Vishnu: one of the three principal figures in the Hindu trinity; associated primarily with the temporal maintenance or preservation of creation, Vishnu is the most popular of the three, having numerous incarnations or avatars. See also Brahma and Shiva.
Warring States Period (700-221 BCE): the last 500 years of the Chou Dynasty, a period of cultural fragmentation and civil strife. Confucius lived during this period.
Wu Wei: in Daoist thought, "actionless action;" related to the concept of de as efficient power, Wu Wei refers to action that is in accordance with the Dao ("Way"), which is therefore seen as ultimately more productive than energy-depleting friction that pushes too hard, i.e., against the Dao, for its goal.
Xiao: see Filial Piety.
Xin (Shin): in the Confucian teachings of Mencius, the concept of one's innate goodness as "heart" or "mind," which gives rise to proper social virtue.
Yahng: in traditional Chinese thought, the male aspect or force of the universe. It includes light, the heavens, dryness and dominance. Yahng is the balanced and yet dynamic counterpart of Yin.
Yahweh: from the Hebrew verb "hayah" (to be), "the one who causes to be." The God of Israel, whose name was revealed to Moses (Exodus 3.14).
Yantra: a visual (often geometric) configuration which contains sacred power or energy. A yantric pattern involving the spatial relationship between the cardinal directions often serves as the basis of the foundation in the construction of a Hindu or Buddhist temple. More commonly seen in the design of a mandala, a geometric pattern designed to guide one visually through prayer and meditation.
Yasukuni Shrine: established in 1869 in Tokyo, the Shinto shrine that commemorates (and within which are enshrined) Japanese war dead. Yasukuni Shrine has been a source of international political controversy over the years, particularly when Japanese political figures have in the past made official visits there, as many soldiers, officers and officials from the Pacific War (1931-45) are enshrined here as well.
YHWH: the Tetragrammaton; Yahweh.
Yin: in traditional Chinese thought, the female aspect or force of the universe. It includes darkness, the earth, moisture and passivity. Yin is the balanced and yet dynamic counterpart of Yahng.
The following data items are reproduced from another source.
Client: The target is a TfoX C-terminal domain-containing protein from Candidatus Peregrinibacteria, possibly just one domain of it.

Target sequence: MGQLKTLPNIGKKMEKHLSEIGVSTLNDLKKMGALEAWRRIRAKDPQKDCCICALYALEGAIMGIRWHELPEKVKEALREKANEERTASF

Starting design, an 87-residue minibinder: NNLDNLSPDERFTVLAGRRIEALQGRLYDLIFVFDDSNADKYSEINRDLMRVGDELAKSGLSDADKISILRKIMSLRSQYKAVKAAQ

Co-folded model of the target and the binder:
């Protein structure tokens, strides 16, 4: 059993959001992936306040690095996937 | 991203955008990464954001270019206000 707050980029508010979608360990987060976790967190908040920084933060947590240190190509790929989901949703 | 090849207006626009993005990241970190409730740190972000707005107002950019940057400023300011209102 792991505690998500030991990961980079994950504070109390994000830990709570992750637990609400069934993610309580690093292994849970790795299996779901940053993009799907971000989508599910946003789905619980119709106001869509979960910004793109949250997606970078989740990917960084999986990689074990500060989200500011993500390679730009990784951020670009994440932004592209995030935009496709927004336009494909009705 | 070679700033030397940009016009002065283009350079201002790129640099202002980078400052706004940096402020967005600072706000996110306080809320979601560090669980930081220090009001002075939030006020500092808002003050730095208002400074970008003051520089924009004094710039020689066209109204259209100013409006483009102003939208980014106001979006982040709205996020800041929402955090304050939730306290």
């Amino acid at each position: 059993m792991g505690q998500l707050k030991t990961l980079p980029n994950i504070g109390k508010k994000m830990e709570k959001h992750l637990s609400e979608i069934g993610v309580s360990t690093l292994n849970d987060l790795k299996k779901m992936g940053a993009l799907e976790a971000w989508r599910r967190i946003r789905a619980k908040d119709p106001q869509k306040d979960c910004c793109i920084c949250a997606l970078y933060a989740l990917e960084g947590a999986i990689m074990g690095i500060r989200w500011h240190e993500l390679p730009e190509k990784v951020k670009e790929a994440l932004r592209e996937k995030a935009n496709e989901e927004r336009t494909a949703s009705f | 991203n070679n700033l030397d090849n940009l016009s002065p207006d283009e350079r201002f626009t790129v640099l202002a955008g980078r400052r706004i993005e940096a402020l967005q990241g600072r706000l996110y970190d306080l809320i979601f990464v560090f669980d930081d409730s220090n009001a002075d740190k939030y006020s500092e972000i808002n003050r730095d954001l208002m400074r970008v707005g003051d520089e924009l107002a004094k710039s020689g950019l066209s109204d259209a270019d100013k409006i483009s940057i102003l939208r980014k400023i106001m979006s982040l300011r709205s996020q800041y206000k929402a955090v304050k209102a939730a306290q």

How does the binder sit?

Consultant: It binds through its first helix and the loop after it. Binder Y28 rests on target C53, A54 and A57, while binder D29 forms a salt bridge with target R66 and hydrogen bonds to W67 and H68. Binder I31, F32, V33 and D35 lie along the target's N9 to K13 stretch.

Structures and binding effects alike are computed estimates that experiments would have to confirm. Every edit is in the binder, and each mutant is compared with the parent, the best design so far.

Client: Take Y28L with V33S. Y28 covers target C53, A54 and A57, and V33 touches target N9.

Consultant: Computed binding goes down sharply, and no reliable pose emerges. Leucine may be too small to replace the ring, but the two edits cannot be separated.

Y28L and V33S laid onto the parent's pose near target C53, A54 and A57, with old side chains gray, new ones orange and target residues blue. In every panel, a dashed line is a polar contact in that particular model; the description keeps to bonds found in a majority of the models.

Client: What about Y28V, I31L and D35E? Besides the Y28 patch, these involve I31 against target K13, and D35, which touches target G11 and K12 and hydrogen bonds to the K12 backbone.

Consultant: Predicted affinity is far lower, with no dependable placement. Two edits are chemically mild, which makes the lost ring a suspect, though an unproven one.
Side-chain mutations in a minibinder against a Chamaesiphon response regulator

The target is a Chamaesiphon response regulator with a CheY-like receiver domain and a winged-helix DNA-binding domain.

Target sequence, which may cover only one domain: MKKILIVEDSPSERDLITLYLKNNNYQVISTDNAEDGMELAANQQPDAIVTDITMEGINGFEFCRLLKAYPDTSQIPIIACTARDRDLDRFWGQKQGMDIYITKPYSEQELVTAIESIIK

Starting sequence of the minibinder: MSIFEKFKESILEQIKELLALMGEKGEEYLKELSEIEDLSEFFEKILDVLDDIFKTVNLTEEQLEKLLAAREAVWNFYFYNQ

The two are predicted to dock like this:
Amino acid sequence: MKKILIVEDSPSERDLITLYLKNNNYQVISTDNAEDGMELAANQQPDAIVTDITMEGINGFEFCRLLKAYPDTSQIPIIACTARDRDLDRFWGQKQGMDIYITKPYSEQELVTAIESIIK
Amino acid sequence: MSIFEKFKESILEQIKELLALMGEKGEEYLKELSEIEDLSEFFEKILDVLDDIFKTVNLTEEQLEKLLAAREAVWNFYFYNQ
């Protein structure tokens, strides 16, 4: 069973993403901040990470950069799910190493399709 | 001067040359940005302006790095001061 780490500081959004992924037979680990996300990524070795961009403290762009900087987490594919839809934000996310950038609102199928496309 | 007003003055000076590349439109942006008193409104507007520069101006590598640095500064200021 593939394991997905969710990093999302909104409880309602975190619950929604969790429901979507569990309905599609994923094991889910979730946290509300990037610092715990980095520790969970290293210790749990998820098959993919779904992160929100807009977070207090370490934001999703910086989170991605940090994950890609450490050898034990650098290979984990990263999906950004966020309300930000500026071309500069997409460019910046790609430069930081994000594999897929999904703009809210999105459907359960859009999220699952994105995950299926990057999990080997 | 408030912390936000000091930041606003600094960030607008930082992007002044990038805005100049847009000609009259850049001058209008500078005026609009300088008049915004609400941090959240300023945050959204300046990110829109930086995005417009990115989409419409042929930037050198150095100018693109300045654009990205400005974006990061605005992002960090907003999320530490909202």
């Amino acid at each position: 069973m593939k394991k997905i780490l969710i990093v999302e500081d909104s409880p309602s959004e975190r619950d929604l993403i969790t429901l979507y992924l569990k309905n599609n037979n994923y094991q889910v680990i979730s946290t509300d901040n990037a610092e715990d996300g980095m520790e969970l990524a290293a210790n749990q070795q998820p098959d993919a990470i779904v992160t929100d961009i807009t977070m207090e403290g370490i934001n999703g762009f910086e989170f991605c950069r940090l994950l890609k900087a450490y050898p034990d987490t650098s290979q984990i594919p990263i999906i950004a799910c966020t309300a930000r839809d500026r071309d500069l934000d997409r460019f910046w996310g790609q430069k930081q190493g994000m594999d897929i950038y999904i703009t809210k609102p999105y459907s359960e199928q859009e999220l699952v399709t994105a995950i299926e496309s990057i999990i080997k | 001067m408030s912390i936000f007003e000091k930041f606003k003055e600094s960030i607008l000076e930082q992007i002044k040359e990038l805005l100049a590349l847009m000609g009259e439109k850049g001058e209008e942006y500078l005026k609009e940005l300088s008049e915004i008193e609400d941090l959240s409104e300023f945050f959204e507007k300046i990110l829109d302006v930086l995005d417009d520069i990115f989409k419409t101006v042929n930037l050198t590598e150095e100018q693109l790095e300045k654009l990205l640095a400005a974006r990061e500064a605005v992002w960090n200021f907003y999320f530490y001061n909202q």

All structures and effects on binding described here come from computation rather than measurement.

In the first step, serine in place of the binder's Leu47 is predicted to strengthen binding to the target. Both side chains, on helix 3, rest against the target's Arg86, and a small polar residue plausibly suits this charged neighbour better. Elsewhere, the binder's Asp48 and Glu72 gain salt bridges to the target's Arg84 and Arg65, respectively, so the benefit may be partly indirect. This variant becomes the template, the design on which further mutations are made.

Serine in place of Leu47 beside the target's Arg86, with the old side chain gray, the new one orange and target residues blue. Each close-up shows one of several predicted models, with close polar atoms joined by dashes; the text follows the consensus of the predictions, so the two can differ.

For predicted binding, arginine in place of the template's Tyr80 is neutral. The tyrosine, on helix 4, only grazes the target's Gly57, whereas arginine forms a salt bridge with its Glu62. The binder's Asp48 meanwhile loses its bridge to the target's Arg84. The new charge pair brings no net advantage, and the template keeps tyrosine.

Yoga: in Hinduism, a "method" or "path" for achieving spiritual enlightenment. See also Four Paths to God.
Yogi: in Hinduism, one who practices a yoga or yogic technique.
Zakat: the Arabic term for charity, specifically, an annual gift of 1/40th or 2.5% of one's assets for the relief of the poor; in Islam, one of the Five Pillars of Faith.
Zazen (Zen): Japanese, "seated meditation;" the tradition of Buddhism that emphasizes enlightenment, or satori, as the immediate and subjective experience of one's own Buddha nature.